During 2007, in common with all of her Fantasy-class sisters, she had the prefix Carnival added to her name.

In early 2016, Carnival Sensation moved to Miami, replacing the Carnival Victory, doing 4 and 5 night cruises. Carnival Victory took over the 3- and 4-night cruises to Nassau and Freeport, Bahamas, in the Bahamas.

In February 2018, the company announced that Carnival Sensation would take 17 sailings to Cuba in 2019.

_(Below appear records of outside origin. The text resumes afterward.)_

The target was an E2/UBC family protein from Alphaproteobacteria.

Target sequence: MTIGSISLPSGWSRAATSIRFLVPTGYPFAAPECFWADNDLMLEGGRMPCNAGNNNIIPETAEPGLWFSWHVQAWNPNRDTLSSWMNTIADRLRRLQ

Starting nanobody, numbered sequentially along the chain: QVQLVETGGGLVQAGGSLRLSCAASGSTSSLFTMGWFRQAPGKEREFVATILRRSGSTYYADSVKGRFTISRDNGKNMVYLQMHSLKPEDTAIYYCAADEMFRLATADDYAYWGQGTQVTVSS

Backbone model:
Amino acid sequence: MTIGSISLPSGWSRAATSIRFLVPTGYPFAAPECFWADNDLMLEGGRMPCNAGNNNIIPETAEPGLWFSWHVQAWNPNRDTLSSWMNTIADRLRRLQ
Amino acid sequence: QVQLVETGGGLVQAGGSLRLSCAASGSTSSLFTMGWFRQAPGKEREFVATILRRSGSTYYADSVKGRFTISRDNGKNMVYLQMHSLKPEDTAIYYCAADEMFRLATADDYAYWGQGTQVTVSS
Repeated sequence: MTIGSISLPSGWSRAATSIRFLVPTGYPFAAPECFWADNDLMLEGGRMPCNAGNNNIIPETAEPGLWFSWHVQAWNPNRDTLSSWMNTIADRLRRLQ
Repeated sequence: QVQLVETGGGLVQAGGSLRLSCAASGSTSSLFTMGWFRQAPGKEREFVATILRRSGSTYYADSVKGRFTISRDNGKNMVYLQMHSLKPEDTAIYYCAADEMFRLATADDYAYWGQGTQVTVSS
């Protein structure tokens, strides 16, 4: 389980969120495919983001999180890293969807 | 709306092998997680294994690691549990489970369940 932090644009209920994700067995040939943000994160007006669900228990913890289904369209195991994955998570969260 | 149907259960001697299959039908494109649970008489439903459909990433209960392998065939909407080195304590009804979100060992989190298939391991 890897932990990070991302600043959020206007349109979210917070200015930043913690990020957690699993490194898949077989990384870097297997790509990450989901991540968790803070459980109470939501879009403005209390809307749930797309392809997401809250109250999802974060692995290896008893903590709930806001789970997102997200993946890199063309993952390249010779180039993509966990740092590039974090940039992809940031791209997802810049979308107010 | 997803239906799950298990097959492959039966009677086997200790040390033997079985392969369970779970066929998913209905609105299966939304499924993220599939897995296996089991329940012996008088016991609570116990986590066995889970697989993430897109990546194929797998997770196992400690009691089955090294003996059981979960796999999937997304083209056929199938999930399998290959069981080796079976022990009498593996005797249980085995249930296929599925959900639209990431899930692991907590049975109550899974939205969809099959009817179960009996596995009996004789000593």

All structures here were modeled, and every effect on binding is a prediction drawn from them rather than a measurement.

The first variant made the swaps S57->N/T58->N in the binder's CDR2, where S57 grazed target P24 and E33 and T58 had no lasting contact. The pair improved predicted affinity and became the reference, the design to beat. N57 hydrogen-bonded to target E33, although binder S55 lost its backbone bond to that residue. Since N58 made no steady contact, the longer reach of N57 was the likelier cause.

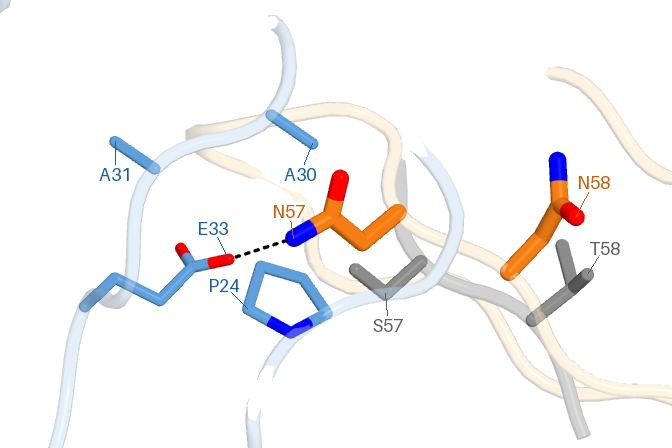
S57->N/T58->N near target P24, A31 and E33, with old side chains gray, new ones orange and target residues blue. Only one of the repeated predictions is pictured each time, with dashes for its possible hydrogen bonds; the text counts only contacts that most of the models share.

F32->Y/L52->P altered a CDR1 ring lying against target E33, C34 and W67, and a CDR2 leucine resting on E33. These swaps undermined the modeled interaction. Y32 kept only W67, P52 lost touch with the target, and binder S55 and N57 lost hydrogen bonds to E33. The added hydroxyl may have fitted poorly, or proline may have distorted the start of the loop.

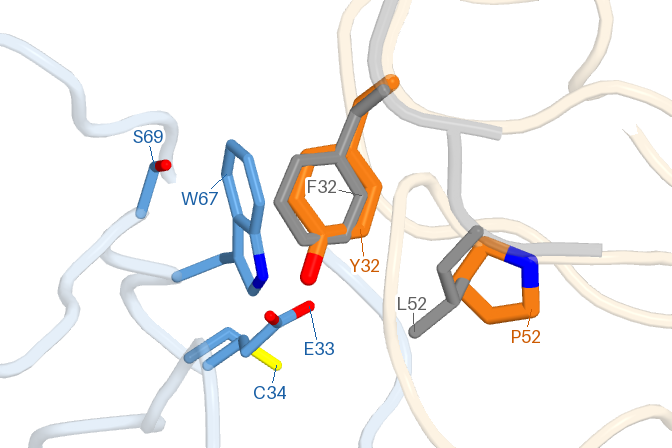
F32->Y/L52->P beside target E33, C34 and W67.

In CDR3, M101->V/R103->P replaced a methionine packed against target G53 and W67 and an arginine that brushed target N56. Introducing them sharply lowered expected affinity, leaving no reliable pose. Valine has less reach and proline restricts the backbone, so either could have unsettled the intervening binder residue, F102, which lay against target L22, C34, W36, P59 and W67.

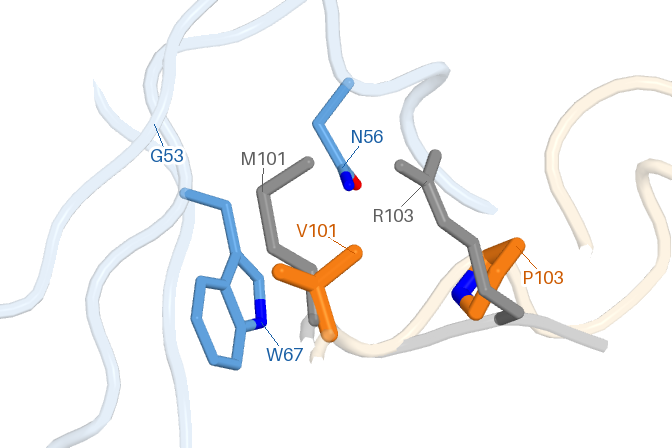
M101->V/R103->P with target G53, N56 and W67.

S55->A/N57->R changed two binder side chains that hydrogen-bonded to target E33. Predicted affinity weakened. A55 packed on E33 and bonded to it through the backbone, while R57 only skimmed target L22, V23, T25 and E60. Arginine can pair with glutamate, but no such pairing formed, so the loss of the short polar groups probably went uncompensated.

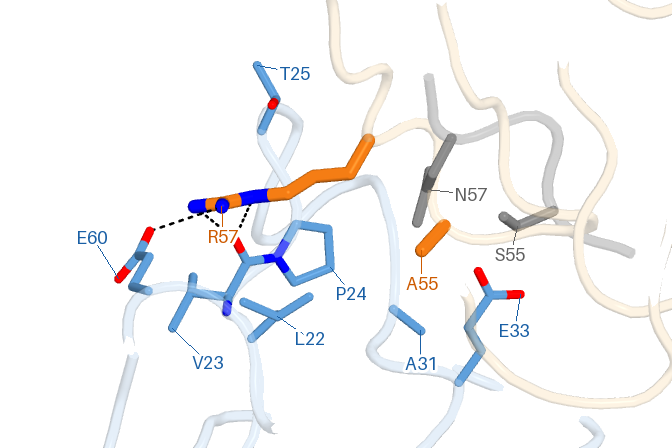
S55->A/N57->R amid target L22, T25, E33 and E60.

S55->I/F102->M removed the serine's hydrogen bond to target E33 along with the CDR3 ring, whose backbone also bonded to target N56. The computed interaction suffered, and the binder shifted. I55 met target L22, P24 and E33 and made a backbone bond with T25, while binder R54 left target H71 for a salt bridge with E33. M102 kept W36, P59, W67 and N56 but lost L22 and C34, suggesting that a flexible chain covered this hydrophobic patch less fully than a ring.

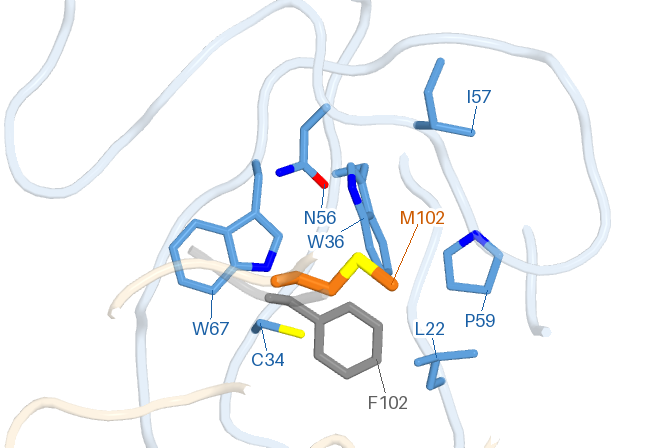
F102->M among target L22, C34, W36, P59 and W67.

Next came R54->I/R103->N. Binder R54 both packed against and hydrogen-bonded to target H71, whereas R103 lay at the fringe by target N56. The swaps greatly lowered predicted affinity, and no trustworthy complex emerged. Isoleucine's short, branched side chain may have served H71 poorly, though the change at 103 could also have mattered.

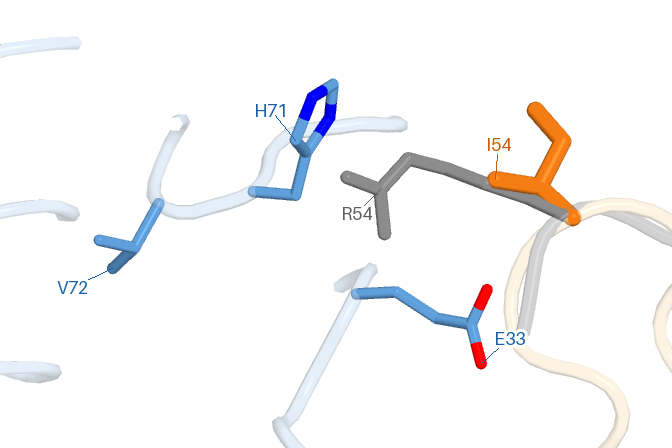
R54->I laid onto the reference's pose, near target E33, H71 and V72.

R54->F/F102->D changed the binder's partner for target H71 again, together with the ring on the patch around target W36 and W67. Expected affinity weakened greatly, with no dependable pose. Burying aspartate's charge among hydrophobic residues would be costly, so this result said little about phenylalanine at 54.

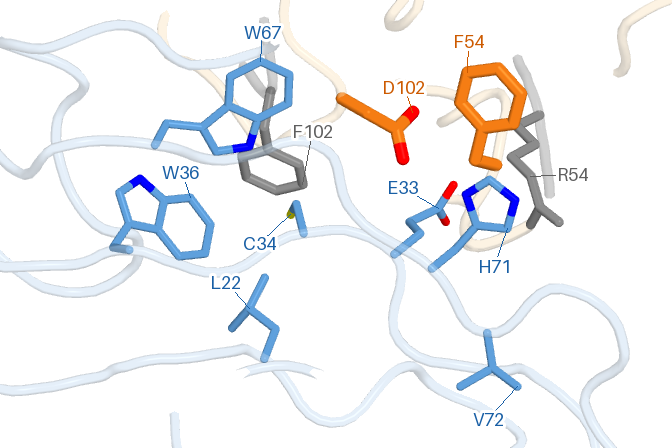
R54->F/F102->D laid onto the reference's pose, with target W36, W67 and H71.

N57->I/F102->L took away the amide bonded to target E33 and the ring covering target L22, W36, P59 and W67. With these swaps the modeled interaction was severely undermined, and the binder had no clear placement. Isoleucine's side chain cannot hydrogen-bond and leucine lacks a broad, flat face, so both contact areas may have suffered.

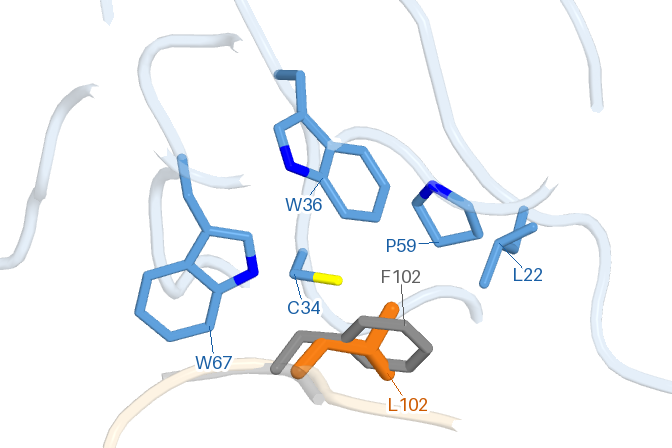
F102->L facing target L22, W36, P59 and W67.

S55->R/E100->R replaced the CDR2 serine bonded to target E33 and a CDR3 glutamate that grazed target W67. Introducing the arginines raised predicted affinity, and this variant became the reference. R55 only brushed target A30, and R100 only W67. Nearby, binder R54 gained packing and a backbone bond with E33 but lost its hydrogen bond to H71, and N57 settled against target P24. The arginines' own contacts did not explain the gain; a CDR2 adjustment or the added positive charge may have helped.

In July 2020, the company announced that Carnival Sensation would move to Mobile, Alabama to replace Carnival Fantasy at the Alabama Cruise Terminal. Carnival Fantasy was retired and sold amid the ongoing COVID-19 pandemic. Carnival Sensation was to take over itineraries already scheduled aboard Carnival Fantasy and Carnival Fascination. However, it was announced in February 2022, that Carnival would retire both Carnival Sensation as well as Carnival Ecstasy from the fleet. The latter would remain in service until October 2022, and Carnival Sensation would not return to service. In February 2022 it was reported that the ship had been sold for US$11 million, and on March 18, 2022, sailed from Miami for Aliağa, Turkey, for scrapping. It was beached on April 5, 2022.